EX180 Red Hat Certified Specialist in Containers and Kubernetes Exam Tips

EX180 is a 2 hours hands-on exam about Containers, Kubernetes, and Openshift. It is based on Podman instead of Docker, and this is a significant improvement in security and a bit more isolated because it is Rootless and Daemonless. Also, the exam tests your skills in some specified Openshift topics such Source-2-Image, Templates, Routes, and so on.

8-Minute Read

EX180

The EX180 certification is a 2 hours hands-on exam and tests your skills on Containers, Kubernetes and Openshift.

The exam is based on Openshift 4, and Redhat 8. Also we need to use Podman instead of Docker.

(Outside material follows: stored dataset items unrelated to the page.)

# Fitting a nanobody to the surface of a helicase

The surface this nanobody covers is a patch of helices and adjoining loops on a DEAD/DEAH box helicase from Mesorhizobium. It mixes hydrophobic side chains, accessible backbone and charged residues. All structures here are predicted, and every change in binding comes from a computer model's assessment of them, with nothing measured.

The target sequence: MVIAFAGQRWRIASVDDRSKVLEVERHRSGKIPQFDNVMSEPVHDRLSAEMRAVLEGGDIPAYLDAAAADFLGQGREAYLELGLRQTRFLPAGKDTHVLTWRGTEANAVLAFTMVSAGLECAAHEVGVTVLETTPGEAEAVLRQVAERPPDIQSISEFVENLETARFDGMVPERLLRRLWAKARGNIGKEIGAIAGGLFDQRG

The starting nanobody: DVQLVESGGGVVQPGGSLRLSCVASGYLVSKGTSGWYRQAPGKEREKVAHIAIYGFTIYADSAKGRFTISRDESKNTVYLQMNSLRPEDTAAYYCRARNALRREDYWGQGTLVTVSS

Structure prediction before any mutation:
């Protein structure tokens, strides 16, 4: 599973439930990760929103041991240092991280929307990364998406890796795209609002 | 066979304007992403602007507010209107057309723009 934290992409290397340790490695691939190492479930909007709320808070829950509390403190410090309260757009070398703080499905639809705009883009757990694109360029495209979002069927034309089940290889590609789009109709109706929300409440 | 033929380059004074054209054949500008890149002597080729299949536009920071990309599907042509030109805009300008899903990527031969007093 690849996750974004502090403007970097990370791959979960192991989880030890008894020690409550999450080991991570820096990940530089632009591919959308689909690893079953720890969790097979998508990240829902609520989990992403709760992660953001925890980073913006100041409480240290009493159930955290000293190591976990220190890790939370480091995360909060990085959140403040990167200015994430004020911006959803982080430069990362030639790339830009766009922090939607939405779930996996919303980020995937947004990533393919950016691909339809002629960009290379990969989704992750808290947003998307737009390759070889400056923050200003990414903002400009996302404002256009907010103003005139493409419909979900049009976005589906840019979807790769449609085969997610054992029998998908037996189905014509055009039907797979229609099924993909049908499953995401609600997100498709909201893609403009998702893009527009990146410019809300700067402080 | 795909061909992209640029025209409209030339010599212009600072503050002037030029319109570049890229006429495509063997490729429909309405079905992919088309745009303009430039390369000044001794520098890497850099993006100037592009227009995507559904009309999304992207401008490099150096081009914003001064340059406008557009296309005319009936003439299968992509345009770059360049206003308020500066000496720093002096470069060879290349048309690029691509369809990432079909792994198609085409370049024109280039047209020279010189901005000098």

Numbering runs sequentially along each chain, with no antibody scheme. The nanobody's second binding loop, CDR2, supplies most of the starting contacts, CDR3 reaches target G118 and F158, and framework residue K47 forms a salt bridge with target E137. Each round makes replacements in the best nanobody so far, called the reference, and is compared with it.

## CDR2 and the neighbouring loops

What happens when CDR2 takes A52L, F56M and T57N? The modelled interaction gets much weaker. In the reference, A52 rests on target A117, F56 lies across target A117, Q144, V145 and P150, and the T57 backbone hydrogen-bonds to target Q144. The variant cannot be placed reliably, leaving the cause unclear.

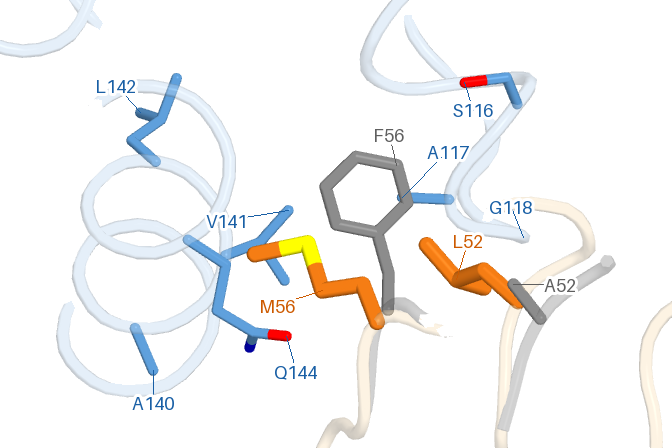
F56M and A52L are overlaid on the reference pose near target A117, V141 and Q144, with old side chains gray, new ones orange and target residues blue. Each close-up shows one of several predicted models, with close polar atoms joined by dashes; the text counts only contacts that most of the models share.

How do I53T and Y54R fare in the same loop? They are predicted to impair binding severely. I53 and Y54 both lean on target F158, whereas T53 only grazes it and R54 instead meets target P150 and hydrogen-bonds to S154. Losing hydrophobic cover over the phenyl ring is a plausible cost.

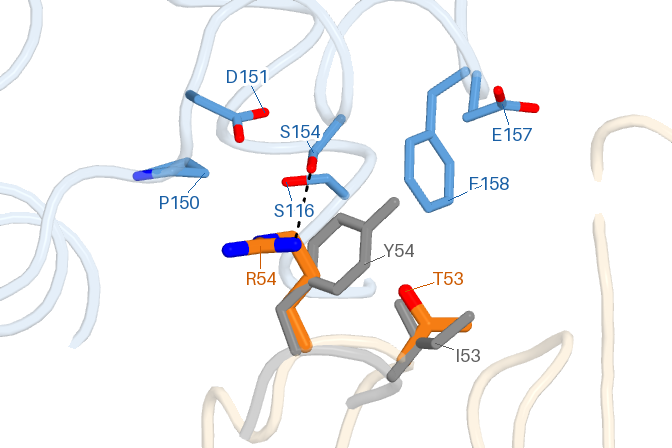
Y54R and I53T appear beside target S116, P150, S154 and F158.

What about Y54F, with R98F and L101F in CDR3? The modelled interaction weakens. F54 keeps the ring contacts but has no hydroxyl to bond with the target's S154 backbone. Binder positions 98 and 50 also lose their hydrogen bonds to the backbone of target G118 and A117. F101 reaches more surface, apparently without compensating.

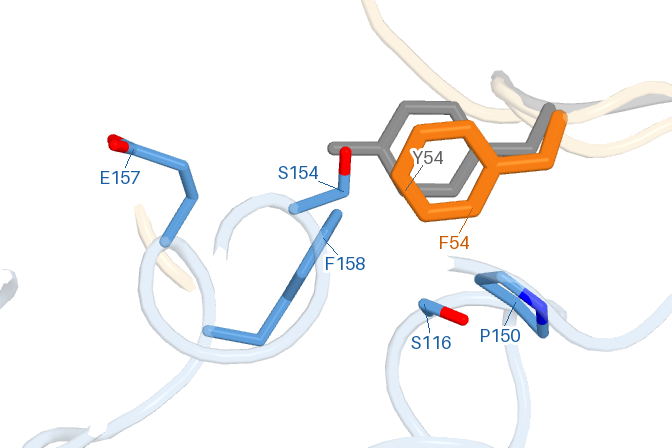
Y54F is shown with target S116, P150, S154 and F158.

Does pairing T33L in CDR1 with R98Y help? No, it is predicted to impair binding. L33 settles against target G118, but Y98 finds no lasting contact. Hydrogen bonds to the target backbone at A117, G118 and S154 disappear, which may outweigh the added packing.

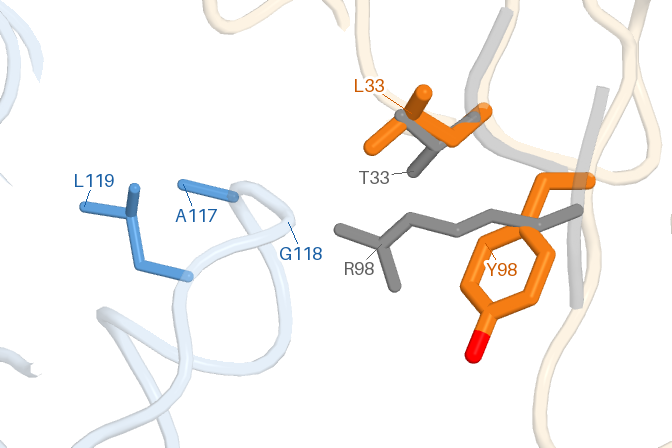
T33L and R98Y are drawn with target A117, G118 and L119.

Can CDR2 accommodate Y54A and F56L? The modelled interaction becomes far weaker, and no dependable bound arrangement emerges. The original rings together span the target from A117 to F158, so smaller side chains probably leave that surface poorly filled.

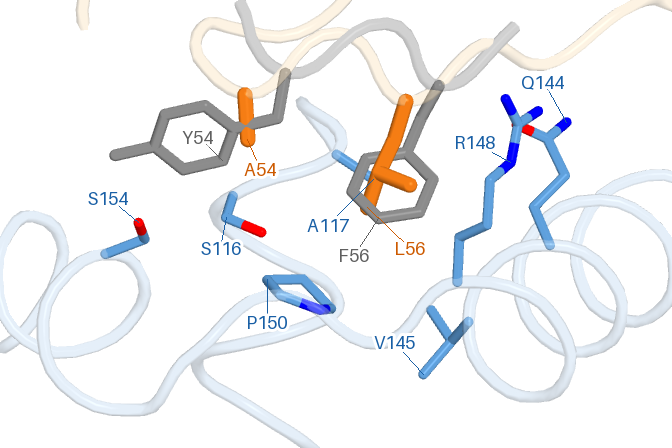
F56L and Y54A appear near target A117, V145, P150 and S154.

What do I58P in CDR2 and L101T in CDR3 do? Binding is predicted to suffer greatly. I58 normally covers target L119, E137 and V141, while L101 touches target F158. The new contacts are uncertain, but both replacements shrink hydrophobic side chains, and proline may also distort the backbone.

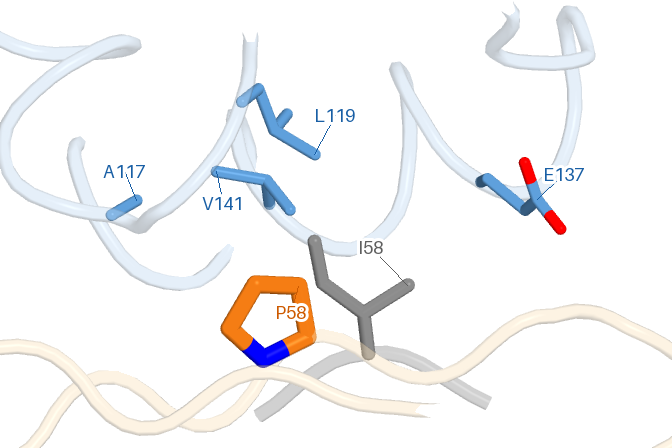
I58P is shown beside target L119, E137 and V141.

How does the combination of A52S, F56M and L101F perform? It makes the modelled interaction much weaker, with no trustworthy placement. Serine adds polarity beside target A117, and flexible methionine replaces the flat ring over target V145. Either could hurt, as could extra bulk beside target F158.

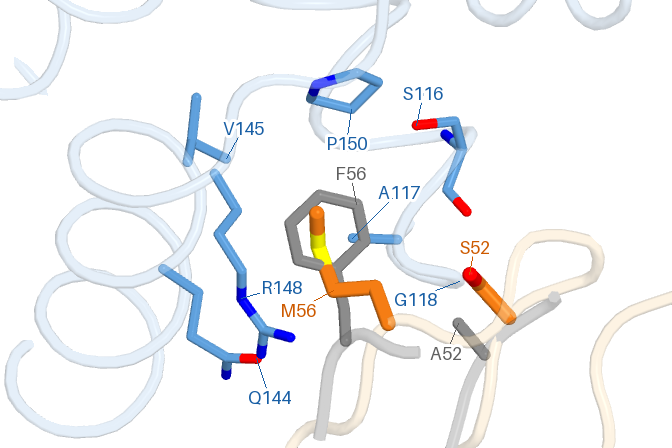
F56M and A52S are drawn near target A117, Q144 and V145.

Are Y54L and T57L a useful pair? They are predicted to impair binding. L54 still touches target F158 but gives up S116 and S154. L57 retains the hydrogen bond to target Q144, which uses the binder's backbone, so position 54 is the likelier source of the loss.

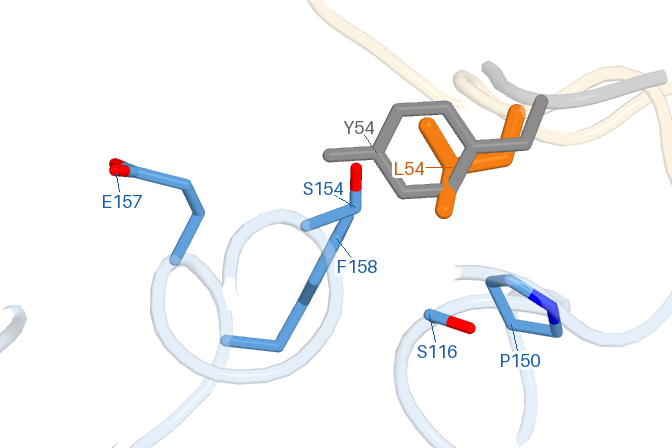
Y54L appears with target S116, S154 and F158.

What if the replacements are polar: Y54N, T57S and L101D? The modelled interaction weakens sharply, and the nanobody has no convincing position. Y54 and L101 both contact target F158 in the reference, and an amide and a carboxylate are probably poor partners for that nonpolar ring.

If you use Docker and Kubernetes in your daily, is not a hard exam, you will need to learn some particular aspect of Podman and Openshift such S2Image, Templates, Routes and so on.

As usual, the Red Hat certifications are fun to prepare and you learn a lot studying and doing the labs.

Table of contents

Preparation

To prepare the certification i read the Red Hat Oficial Documentation:

Also i watched the Sander Van Vugt Video Course. The Sanders Video course is pretty new, and he is fantastic at explaining the different topics, i also passed the RHCSA thanks to their courses. You can give it a try and activate the FREE trial for 10 days.

Objectives

You should be able to demonstrate these skills and abilities:

  • Implement images using Podman
    • Understand and use FROM (the concept of a base image) instruction.
    • Understand and use RUN instruction.
    • Understand and use ADD instruction.
    • Understand and use COPY instruction.
    • Understand the difference between ADD and COPY instructions.
    • Understand and use WORKDIR and USER instructions.
    • Understand security-related topics.
    • Understand the differences and applicability of CMD vs. ENTRYPOINT instructions.
    • Understand ENTRYPOINT instruction with param.
    • Understand when and how to expose ports from a Docker file.
    • Understand and use environment variables inside images.
    • Understand ENV instruction.
    • Understand container volume.
    • Mount a host directory as a data volume.
    • Understand security and permissions requirements related to this approach.
    • Understand lifecycle and cleanup requirements of this approach.
  • Manage images
    • Understand private registry security.
    • Interact with many different registries.
    • Understand and use image tags.
    • Push and pull images from and to registries.
    • Back up an image with its layers and meta data vs. backup a container state.
  • Run containers locally using Podman
    • Get container logs.
    • Listen to container events on the container host.
    • Use Podman inspect.
  • Basic OpenShift knowledge
  • Creating applications in OpenShift
    • Create, manage and delete projects from a template, from source code, and from an image.
    • Customize catalog template parameters.
    • Specifying environment parameters.
    • Expose public applications.
  • Troubleshoot applications in OpenShift
    • Understand the description of application resources.
    • Get application logs.
    • Inspect running applications.
    • Connecting to containers running in a pod.
    • Copy resources to/from containers running in a pod.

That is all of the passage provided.